Possible Increased Risk of Decompression Sickness
Decompression Theory studies the effects of Nitrogen absorption in various theoretical tissue compartments. Unfortunately there are still a lot of unknowns when it comes to the reality of decompression sickness. For that reason it would be prudent to be more conservative with your dive plans as you get older. The cautious approach would be to plan your bottom times based on a deeper dive than your actual planned dive, or increase your group letter for a multi dive plan. Definitely avoid pushing your no decompression limits, better safe than sorry.

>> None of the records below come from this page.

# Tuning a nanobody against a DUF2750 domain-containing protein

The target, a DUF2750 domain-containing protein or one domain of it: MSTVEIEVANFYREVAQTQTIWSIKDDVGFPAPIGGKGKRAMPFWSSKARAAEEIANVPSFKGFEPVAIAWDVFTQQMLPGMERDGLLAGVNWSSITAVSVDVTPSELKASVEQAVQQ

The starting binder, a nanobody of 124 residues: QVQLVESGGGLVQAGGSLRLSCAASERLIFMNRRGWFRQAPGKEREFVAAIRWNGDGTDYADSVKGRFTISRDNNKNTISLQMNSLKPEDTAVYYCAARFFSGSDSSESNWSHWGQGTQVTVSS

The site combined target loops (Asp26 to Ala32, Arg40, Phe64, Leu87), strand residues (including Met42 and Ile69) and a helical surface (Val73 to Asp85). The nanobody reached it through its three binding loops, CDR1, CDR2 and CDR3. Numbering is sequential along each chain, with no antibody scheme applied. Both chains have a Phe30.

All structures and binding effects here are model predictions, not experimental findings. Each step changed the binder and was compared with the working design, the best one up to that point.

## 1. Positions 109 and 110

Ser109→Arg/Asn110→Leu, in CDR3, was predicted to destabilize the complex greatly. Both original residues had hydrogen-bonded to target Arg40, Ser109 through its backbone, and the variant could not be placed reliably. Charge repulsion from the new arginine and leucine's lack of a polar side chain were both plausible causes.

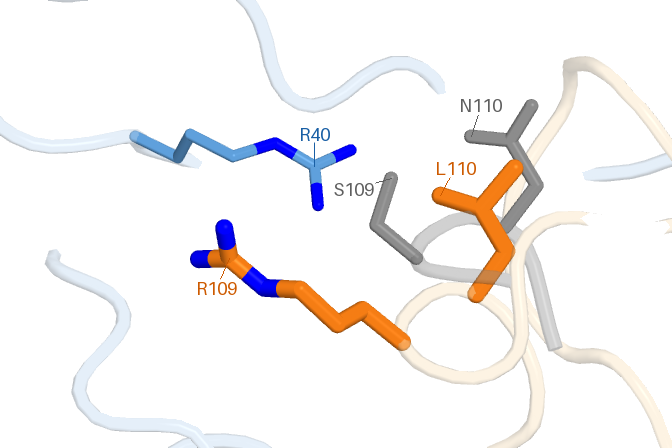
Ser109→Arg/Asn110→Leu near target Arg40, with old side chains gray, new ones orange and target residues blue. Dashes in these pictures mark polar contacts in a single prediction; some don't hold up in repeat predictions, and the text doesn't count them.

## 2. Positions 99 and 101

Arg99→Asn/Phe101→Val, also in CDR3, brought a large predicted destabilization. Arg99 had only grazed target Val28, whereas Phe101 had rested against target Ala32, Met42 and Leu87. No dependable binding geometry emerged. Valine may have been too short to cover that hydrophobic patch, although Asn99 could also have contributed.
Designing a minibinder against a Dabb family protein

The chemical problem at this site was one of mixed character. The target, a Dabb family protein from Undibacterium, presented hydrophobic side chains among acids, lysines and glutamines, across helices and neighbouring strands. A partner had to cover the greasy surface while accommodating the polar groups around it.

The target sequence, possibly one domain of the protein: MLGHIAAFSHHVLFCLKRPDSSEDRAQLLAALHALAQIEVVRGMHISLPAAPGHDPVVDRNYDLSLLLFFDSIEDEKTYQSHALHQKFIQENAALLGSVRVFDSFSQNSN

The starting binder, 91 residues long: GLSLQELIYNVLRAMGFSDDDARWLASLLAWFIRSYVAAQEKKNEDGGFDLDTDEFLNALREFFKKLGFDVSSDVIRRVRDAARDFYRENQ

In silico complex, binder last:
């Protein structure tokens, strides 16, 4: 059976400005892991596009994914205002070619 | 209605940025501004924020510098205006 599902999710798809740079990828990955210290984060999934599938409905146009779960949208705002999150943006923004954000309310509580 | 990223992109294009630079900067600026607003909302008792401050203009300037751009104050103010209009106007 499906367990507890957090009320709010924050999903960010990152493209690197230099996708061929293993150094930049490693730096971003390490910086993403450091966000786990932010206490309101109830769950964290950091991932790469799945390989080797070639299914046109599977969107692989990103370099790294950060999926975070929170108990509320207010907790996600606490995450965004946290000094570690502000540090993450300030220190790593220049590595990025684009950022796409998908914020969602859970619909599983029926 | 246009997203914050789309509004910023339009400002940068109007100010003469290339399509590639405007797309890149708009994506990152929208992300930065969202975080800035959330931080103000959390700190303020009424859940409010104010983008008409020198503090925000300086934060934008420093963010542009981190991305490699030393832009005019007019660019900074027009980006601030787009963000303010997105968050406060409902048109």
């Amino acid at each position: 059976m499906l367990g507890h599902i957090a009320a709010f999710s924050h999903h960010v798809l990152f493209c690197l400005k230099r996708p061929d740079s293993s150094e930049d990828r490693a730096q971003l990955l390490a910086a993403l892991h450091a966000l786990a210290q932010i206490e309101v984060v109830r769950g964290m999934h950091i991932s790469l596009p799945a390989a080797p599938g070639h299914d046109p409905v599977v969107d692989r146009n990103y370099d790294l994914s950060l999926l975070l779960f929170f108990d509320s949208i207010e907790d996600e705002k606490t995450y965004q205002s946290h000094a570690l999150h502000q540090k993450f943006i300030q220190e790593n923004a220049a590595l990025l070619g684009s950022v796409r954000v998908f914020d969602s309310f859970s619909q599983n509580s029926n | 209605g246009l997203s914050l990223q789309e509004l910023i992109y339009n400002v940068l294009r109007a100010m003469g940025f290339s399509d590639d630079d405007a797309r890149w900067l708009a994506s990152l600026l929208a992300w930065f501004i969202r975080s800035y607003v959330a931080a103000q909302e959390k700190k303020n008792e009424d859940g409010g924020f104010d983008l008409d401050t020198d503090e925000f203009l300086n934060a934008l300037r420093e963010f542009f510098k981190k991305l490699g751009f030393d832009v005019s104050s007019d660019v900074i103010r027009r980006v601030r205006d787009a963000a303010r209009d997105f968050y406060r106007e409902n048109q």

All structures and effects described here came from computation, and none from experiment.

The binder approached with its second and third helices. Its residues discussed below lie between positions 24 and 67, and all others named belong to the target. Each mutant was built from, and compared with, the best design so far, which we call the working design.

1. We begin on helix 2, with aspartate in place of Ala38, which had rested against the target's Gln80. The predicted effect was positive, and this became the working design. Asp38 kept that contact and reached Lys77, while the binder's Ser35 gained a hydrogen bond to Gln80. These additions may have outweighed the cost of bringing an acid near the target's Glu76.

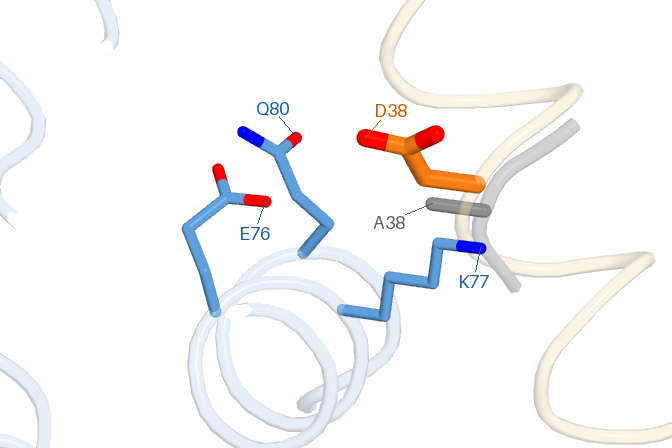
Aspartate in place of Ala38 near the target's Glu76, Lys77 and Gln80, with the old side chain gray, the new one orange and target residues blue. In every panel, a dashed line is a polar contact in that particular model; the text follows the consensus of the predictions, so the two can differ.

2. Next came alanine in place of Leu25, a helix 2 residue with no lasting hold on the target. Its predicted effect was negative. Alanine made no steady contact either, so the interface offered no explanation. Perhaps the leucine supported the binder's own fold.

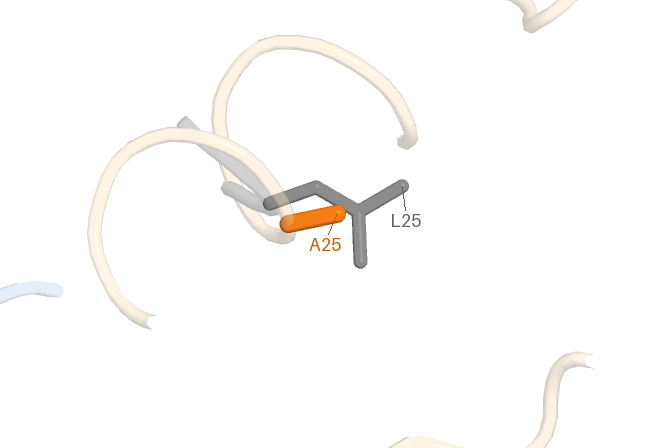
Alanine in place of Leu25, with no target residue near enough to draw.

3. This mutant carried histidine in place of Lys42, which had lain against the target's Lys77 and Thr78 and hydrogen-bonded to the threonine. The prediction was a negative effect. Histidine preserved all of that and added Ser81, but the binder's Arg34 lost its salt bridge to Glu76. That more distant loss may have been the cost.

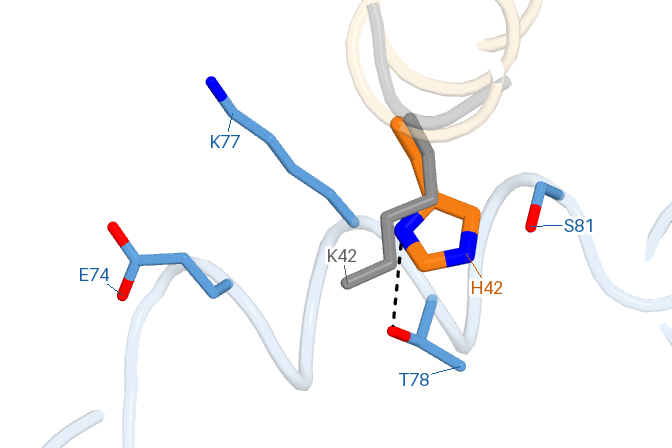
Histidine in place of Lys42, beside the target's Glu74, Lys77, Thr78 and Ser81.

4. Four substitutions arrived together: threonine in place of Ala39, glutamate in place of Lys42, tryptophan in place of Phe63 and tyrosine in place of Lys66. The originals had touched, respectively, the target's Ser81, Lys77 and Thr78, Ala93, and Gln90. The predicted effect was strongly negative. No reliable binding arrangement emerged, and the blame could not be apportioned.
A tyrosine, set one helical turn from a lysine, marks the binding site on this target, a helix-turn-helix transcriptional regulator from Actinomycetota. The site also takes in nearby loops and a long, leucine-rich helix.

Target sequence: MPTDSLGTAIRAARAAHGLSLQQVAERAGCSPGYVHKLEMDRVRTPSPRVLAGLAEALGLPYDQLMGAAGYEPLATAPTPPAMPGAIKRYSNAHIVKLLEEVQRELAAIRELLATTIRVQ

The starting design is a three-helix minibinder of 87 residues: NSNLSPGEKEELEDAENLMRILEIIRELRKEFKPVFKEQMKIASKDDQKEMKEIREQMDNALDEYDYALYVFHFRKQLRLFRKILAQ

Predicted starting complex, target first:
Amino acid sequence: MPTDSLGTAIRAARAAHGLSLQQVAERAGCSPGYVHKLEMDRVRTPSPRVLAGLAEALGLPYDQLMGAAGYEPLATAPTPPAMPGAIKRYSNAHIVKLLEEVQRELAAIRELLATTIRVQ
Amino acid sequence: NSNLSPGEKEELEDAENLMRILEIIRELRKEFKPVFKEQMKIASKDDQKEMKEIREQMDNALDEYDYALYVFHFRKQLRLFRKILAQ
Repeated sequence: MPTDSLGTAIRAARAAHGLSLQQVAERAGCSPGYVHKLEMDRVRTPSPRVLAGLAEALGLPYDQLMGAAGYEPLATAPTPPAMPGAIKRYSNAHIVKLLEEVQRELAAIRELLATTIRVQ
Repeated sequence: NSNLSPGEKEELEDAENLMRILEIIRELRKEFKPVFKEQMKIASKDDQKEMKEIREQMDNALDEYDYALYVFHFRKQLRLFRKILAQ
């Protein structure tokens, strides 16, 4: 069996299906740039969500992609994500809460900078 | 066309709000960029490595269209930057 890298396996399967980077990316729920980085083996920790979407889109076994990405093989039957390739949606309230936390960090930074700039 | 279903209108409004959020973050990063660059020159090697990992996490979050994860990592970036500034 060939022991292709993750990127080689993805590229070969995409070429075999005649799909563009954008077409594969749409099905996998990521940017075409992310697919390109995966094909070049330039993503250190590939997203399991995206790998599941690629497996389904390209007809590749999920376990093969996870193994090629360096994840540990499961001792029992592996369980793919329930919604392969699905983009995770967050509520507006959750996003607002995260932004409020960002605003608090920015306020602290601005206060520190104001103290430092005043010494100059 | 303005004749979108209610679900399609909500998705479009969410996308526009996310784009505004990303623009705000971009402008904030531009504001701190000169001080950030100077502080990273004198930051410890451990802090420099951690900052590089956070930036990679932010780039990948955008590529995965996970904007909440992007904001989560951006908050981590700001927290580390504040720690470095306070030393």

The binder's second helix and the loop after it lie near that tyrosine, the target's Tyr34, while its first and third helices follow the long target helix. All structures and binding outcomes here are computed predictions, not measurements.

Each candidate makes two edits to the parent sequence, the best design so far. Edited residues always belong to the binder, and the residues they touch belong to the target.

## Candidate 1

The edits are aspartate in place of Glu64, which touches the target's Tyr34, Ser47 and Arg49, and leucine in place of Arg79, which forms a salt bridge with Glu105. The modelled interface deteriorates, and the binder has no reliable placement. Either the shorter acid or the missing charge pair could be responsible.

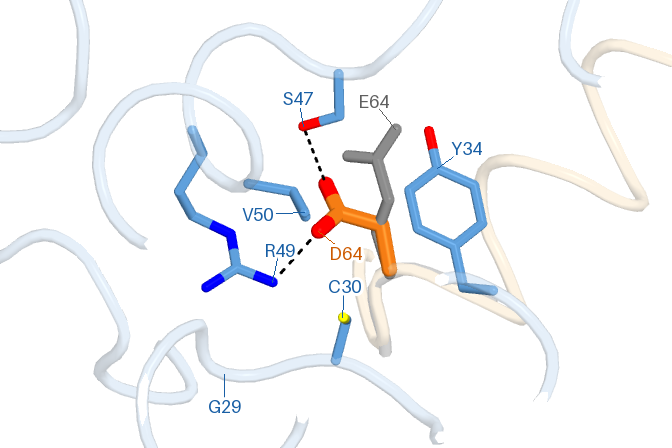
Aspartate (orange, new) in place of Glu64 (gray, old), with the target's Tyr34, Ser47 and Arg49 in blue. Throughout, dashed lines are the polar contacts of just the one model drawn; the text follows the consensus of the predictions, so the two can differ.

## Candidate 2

It is fairly common to experience reduced visual acuity, especially near field vision, as we age. Reduced ability to focus on nearby objects presents a significant problem for scuba divers. When underwater most of the features you'll be exploring will be up close and personal, so you may not be able to get as much enjoyment out of the diving experience if your vision is impaired. Even worse, you may not be able to read your gauges underwater which would make for a potentially life threatening situation!Fortunately there are solutions which address vision problems, not only for aging scuba divers, but for any scuba diver with bad vision. Prescription masks are now available to make sure you can enjoy your dive.
New experiences, travel opportunities, and relaxation make scuba an ideal recreation for active, healthy seniors to enjoy. Modern equipment, training and convenience offered by today's PADI Dive Instructors have opened scuba diving to virtually anyone with good health.
If you have not been diving for a while remember, things have changed, and for the better. This is not the good ol days. ReActivate course is a great way for certified senior divers to tune their skills before heading off to enjoy their retirement on a dive vacation.
There are also opportunities for seniors who have no wish to pursue scuba certification or just want to get a taste of what it's like. PADI offers a experience program such as Discover Scuba for those who would like to give it a try.
If you are already certified consider taking a continuing education or specialty course. It is a great way to keep your skills current and learn new skills while increasing your comfort. Park your ego at the door. More than likely you will be taking dive classes from someone who is younger than you but remember, your instructor or divemaster sincerely wants you to experience all the joy of diving while remaining safe.